Declan leans forward, genuinely interested. He’s good like that—actually listens when people talk about their work. “Remind me how it works? You’re claiming this algorithm can find perfect romantic matches?”
“Not claiming. Proving.” I set down my chopsticks, warming to the topic. “Humans are statistically terrible at choosing partners. You know what percentage of marriages end in divorce?”
“I dunno, twenty-something percent?”
“Forty-one to fifty, depending on demographics. And that’s just the ones that actually end. Doesn’t count the miserable ones that limp along.” I pull out my phone, show him the stats I keep bookmarked. “We let emotions override logic. Get distracted by chemistry, ignore fundamental incompatibilities.”
“Romance is dead,” Riya says dryly.
“Romance is inefficient,” I counter. “We see someone attractive, our brains flood with dopamine and norepinephrine, and suddenly we’re ignoring red flags because they smell nice or laugh at our jokes.”

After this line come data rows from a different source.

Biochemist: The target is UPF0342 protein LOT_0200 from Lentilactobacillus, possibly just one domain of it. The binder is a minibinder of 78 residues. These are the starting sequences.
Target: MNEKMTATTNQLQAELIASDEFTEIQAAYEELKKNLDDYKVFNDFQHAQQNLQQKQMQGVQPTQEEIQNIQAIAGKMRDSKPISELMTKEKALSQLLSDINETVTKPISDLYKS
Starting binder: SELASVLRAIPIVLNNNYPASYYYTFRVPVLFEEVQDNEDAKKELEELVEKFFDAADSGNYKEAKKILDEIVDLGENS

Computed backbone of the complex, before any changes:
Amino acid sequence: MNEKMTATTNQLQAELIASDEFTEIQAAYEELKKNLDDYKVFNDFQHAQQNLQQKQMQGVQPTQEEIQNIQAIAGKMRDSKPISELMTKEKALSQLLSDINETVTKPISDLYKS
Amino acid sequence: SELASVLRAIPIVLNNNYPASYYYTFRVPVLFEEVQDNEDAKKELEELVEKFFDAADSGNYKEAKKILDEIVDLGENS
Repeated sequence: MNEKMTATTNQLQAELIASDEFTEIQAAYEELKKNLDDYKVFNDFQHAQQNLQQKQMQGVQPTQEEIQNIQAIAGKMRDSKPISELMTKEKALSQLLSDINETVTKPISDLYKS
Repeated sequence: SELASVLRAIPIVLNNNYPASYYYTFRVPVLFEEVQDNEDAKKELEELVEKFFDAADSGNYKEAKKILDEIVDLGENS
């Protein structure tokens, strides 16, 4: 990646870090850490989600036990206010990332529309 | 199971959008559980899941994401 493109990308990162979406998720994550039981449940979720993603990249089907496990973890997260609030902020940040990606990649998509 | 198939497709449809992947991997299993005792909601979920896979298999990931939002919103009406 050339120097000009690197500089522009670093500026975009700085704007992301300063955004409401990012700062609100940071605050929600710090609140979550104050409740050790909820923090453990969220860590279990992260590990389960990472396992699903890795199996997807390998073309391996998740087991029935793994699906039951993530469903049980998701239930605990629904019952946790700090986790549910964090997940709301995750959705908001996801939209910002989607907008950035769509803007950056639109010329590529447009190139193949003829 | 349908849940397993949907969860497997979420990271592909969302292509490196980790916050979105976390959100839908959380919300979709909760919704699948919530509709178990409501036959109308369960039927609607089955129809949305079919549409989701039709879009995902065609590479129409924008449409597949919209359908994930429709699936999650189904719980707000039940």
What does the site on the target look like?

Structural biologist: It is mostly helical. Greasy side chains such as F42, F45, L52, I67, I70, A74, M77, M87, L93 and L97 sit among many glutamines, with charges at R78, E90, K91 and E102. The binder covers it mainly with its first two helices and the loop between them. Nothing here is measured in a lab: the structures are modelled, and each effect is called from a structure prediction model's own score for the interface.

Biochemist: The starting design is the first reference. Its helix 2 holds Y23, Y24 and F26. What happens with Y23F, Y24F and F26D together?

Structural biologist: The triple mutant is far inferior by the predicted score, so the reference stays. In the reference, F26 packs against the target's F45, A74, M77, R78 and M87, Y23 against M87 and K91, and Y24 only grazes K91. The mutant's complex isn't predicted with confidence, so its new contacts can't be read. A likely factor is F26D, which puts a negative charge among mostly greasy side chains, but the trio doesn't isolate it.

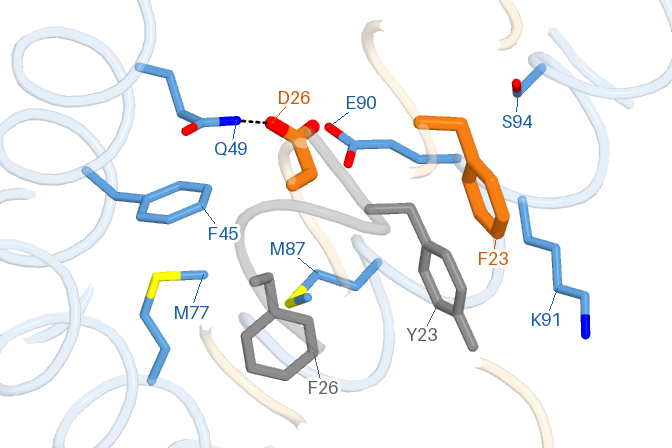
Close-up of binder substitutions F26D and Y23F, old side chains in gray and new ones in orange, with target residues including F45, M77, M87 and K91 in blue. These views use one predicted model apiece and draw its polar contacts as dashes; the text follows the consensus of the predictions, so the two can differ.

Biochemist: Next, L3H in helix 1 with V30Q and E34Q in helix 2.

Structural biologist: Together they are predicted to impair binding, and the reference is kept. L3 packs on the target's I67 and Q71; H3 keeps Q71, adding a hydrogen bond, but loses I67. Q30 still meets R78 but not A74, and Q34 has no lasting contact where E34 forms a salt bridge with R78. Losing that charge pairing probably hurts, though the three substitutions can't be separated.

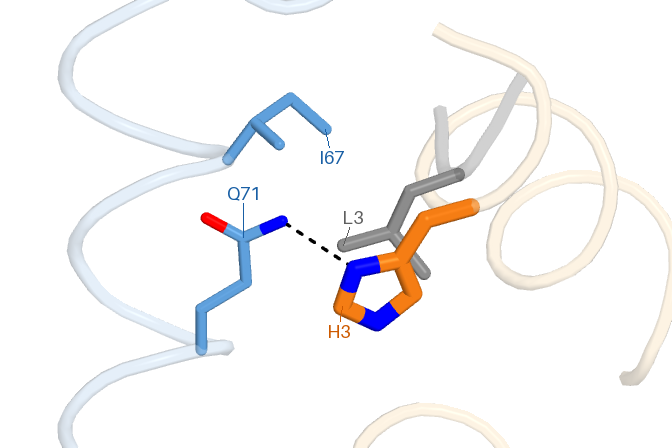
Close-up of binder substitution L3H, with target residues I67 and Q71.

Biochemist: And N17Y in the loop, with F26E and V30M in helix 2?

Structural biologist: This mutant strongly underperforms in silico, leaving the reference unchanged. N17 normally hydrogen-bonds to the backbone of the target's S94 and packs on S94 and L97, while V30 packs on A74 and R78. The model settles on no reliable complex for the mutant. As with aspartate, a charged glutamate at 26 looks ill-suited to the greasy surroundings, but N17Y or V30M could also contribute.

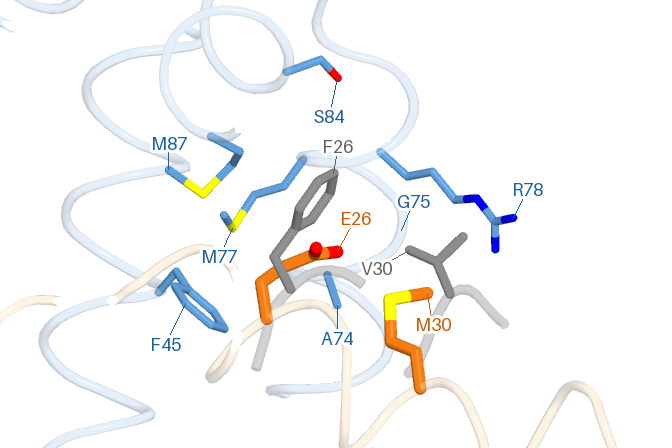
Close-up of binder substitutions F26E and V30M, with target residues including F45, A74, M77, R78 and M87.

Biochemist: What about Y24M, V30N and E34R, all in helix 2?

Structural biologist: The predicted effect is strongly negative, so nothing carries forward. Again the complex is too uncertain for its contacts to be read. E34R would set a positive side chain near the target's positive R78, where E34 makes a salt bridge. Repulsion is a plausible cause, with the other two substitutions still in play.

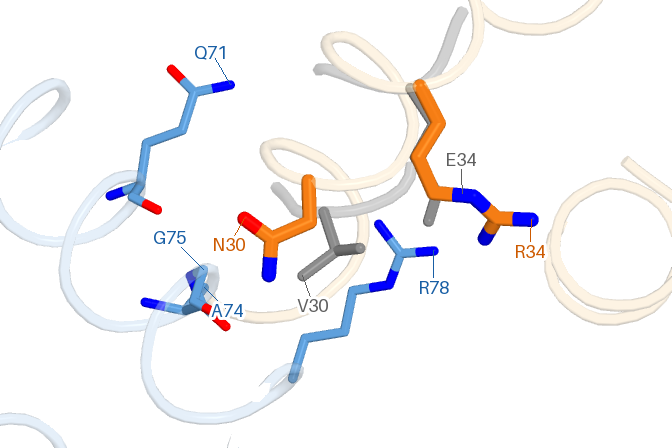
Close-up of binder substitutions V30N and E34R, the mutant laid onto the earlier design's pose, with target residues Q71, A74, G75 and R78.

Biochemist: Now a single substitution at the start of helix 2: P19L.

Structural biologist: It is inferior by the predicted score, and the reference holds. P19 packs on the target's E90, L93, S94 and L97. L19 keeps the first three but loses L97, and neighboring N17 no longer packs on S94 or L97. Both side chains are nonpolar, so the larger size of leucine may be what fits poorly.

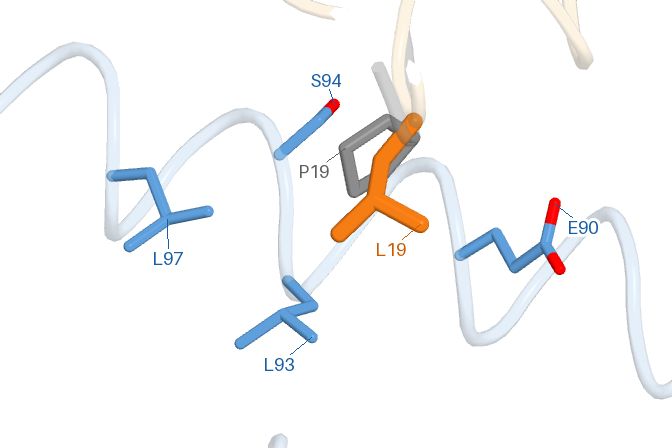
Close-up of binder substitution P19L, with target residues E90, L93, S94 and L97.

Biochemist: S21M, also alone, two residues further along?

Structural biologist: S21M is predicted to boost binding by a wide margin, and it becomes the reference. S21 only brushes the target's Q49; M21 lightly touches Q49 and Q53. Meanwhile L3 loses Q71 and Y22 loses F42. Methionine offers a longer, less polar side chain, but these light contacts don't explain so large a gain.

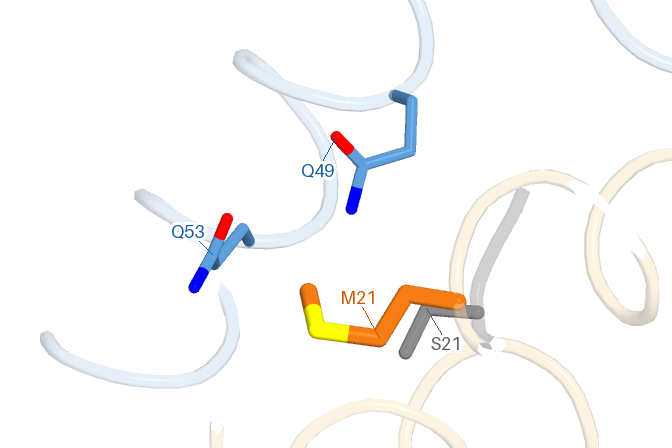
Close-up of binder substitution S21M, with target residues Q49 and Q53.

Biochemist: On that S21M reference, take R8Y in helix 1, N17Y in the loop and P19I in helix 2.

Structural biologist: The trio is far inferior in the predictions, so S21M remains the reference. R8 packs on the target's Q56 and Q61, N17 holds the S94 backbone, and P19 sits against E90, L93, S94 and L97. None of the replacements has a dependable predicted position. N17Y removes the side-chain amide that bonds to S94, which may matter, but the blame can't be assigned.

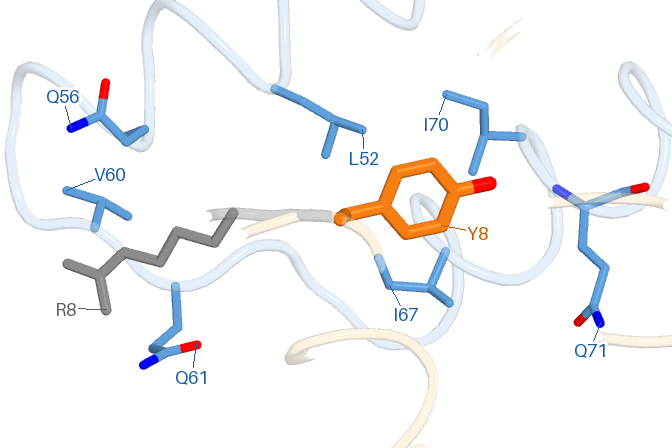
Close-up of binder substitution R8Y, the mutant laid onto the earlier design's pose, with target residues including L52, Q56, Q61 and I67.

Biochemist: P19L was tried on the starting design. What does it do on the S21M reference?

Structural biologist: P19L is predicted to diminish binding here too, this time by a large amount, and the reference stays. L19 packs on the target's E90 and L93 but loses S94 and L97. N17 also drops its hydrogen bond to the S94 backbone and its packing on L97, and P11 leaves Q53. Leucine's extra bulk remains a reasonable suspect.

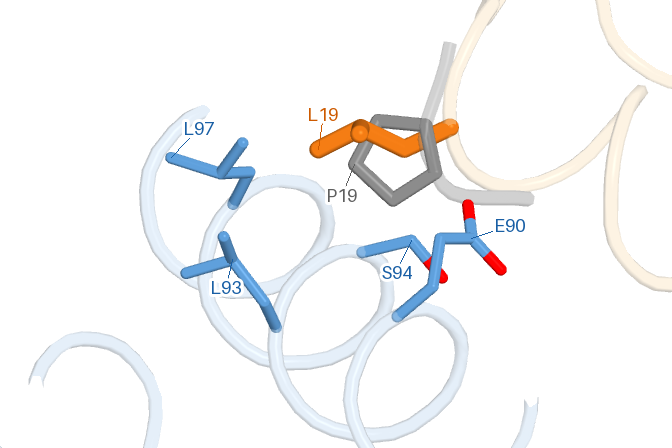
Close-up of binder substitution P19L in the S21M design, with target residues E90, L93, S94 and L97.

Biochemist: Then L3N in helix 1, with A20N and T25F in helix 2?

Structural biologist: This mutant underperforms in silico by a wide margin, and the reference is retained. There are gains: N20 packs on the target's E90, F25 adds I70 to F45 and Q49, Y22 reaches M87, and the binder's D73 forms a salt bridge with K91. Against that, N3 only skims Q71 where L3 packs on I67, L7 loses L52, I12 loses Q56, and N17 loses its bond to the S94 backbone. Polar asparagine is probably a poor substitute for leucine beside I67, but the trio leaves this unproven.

Declan grins. “You’re really selling the human experience here.”
“I’m being realistic. Computers don’t have hormones. They can analyze compatibility metrics without bias—shared values, communication styles, life goals, behavioral patterns.” I tick them off on my fingers. “Remove emotion from the equation and you get better outcomes.”
“So you’re saying feelings are the problem?”
“Feelings are like…noise in the data. They distract us, stop us from seeing the full picture.”
Riya and Declan exchange a look—one of those couple telepathy moments that I’ve never experienced.
“Okay,” Declan says slowly. “So run us through the app. Hypothetically.”
I light up. “Users input baseline data—age, location, education. Then deeper metrics—career goals, lifestyle preferences, conflict resolution styles. The algorithm weighs compatible traits against complementary ones?—”
“Wait.” He holds up a hand. “Test it on us.”
“What?”
“Me and Riya. According to your algorithm, are we a good match?”
Riya snorts. “This should be good.”
I don’t reveal that I have actually used them previously asa case study for my own testing. I had to guess a couple of answers but I think I got pretty close.
“Alright.” I hand Declan my phone. “Input your answers first, then Riya would do the same. This is still the BETA version so ignore the ugly UI. We’ll do the quick version. I’m also creating an in-depth version which takes much longer to fill out but this will give you a vague idea of what the app thinks.”
After a couple minutes of them selecting answers, the compatibility is revealed.
“Only 87?” Riya looks mock-offended.